SpaceX Plans New Constellation as Companies Pitch EchoStar Deal to FCC
Photo of Elon Musk by Julia Demaree Nikhinson/AP

WASHINGTON, Sept. 23, 2025 – SpaceX is planning to launch a new constellation of direct-to-cell satellites to make use of the 50 megahertz of spectrum it’s buying from EchoStar, the company told the Federal Communications Commission Friday.

“The next generation of Starlink D2C satellites will be designed to fully utilize the spectrum acquired from EchoStar,” the companies wrote in their application. “In most environments, this will enable full 5G cellular connectivity with a comparable consumer experience to current terrestrial LTE service, which will be used in partnership with MNOs to augment high-capacity terrestrial 5G networks.”

The FCC will have to approve both the $17 billion spectrum sale and the new constellation.

The agency appears likely to view the sale favorably, as EchoStar said the SpaceX deal and another spectrum sale to AT&T were efforts to resolve FCC concerns the company wasn’t putting its airwaves to good use.

“The deals that EchoStar reached with AT&T and Starlink hold the potential to supercharge competition, extend innovative new services to millions of Americans, and boost U.S. leadership in next-gen connectivity,” an FCC spokesperson said when the SpaceX deal was announced earlier this month. “The FCC will review the applications and continue our focus on promoting the beneficial use of scarce spectrum resources.”

The new spectrum is in the 2 GigaHertz (GHz)/AWS-4 band and the PCS H-block. The AWS-4 licenses are terrestrial, which SpaceX said would enable it to deploy “a hybrid satellite and terrestrial network, just as the Commission envisioned EchoStar would do.”

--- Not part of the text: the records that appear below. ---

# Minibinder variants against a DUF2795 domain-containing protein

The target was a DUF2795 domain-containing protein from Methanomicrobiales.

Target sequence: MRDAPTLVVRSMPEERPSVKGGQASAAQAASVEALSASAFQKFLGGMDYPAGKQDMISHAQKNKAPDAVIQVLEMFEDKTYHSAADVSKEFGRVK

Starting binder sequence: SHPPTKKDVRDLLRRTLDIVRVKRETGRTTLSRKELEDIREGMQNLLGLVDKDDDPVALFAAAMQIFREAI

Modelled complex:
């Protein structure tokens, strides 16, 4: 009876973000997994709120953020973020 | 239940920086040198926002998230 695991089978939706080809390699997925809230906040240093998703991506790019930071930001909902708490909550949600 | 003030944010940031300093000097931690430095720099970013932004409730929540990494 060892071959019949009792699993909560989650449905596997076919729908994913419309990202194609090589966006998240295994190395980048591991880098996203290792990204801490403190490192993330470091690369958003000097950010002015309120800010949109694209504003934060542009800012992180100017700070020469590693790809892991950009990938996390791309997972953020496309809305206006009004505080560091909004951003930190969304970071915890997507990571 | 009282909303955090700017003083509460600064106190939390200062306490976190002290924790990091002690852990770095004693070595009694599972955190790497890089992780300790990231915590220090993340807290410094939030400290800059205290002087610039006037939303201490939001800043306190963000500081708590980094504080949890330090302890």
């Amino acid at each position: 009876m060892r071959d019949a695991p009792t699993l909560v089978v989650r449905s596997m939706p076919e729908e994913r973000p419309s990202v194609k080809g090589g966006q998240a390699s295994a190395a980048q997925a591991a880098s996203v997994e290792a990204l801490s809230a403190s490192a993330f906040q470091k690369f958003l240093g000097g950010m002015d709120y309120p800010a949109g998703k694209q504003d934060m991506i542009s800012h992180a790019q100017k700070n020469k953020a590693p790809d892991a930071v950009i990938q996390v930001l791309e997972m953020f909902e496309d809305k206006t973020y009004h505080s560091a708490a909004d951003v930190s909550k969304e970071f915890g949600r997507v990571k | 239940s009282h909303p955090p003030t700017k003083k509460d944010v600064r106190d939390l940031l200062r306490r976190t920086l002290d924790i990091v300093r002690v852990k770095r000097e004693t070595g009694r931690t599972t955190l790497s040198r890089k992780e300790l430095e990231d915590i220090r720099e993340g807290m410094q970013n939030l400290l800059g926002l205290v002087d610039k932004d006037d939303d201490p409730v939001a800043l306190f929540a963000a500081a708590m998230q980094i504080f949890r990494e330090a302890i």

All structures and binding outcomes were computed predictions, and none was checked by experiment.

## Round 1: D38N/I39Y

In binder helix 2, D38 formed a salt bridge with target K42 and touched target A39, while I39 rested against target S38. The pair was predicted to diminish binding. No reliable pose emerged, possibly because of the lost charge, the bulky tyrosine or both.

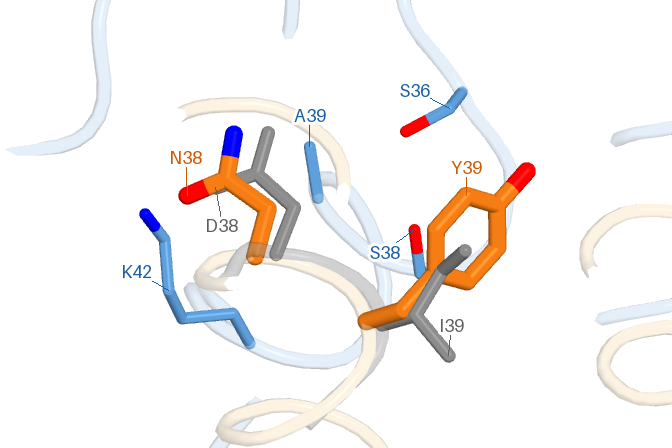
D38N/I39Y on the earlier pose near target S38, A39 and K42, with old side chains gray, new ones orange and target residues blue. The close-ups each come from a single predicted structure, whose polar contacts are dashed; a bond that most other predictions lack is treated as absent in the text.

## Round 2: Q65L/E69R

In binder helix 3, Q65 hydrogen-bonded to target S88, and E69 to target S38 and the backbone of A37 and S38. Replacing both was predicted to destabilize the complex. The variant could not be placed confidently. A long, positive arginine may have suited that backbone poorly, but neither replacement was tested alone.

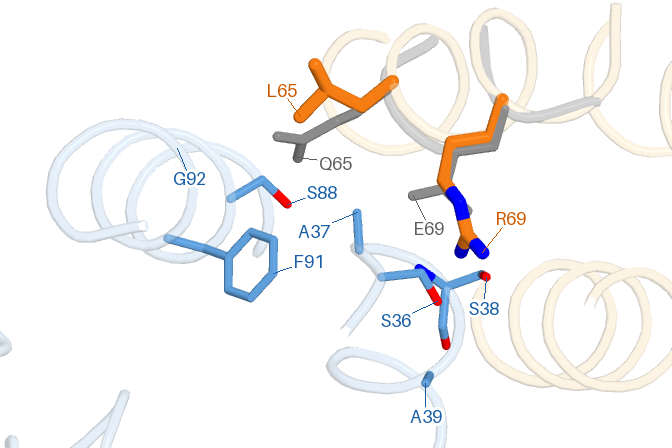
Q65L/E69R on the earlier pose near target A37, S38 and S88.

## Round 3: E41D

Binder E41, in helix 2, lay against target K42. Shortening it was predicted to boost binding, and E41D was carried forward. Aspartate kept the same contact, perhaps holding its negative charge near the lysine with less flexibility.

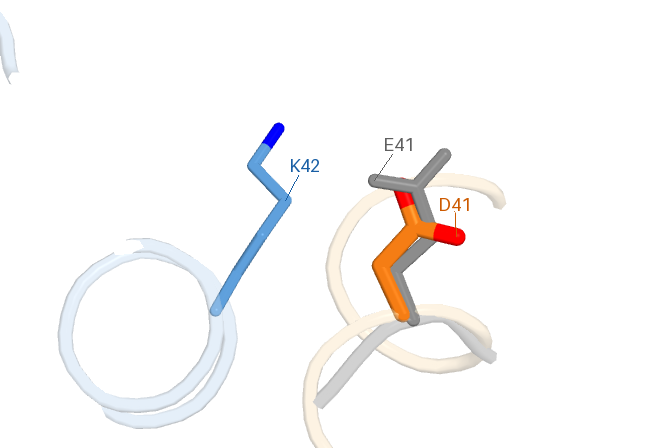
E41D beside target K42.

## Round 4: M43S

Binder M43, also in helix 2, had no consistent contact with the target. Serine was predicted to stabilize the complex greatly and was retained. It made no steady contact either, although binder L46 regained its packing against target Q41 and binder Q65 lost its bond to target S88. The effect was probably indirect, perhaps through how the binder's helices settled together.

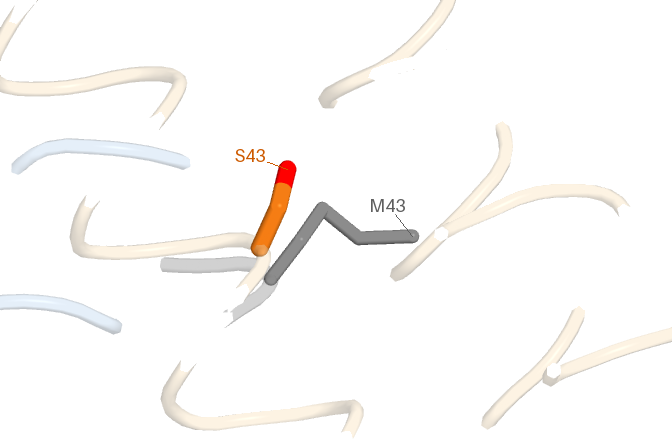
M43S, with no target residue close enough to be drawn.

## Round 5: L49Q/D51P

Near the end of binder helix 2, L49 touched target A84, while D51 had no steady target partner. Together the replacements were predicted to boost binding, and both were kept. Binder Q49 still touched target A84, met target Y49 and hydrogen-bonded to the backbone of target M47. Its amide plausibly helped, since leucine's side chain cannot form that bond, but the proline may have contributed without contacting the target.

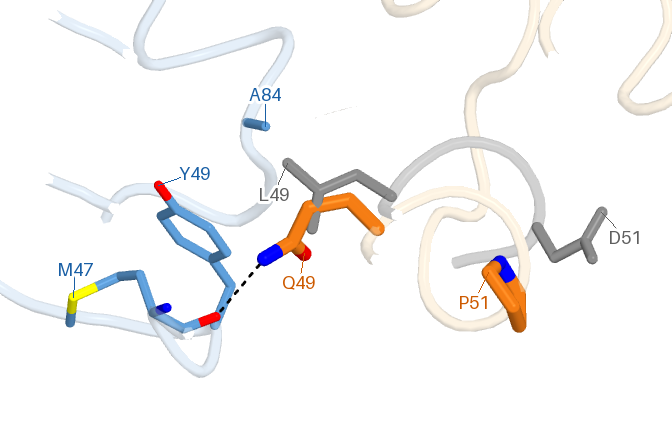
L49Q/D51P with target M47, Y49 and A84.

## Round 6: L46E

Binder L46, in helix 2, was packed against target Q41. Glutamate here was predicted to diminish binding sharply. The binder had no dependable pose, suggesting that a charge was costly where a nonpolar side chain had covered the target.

SpaceX wants FCC to waive terrestrial buildout requirements 

The company said in a separate filing – a request that the FCC waive terrestrial buildout requirements on AWS-4 licenses – that it could end up “employing terrestrial base stations to enhance capacity where needed.”

Analysts said when the deal was announced that SpaceX trying to compete directly with the major carriers would be unlikely, at least in the near-term – the satellite company didn’t buy up EchoStar’s wireless sites, now set to be decommissioned, and has a fraction of the airwaves at its disposal. They said at the time some kind of leasing agreement with a terrestrial mobile provider would be more likely.

Executives from AT&T and Verizon said earlier this month they weren’t worried about competition from SpaceX, and might be interested in a wholesale partnership with the company once the deal goes through.

SpaceX currently provides direct-to-cell service through a partnership with T-Mobile on the carrier’s airwaves. The satellite company said its new constellation would enable 20 times the throughput of that constellation.

The new constellation the company is aiming for, according to its application obtained by PCMag, would consist of 15,000 satellites. They would fly lower to the ground than SpaceX currently has permission for.

SpaceX will need smartphone manufacturers to put the necessary hardware in their devices before consumers can use the new service, which will take time. Current phones don’t support the airwaves the company is buying.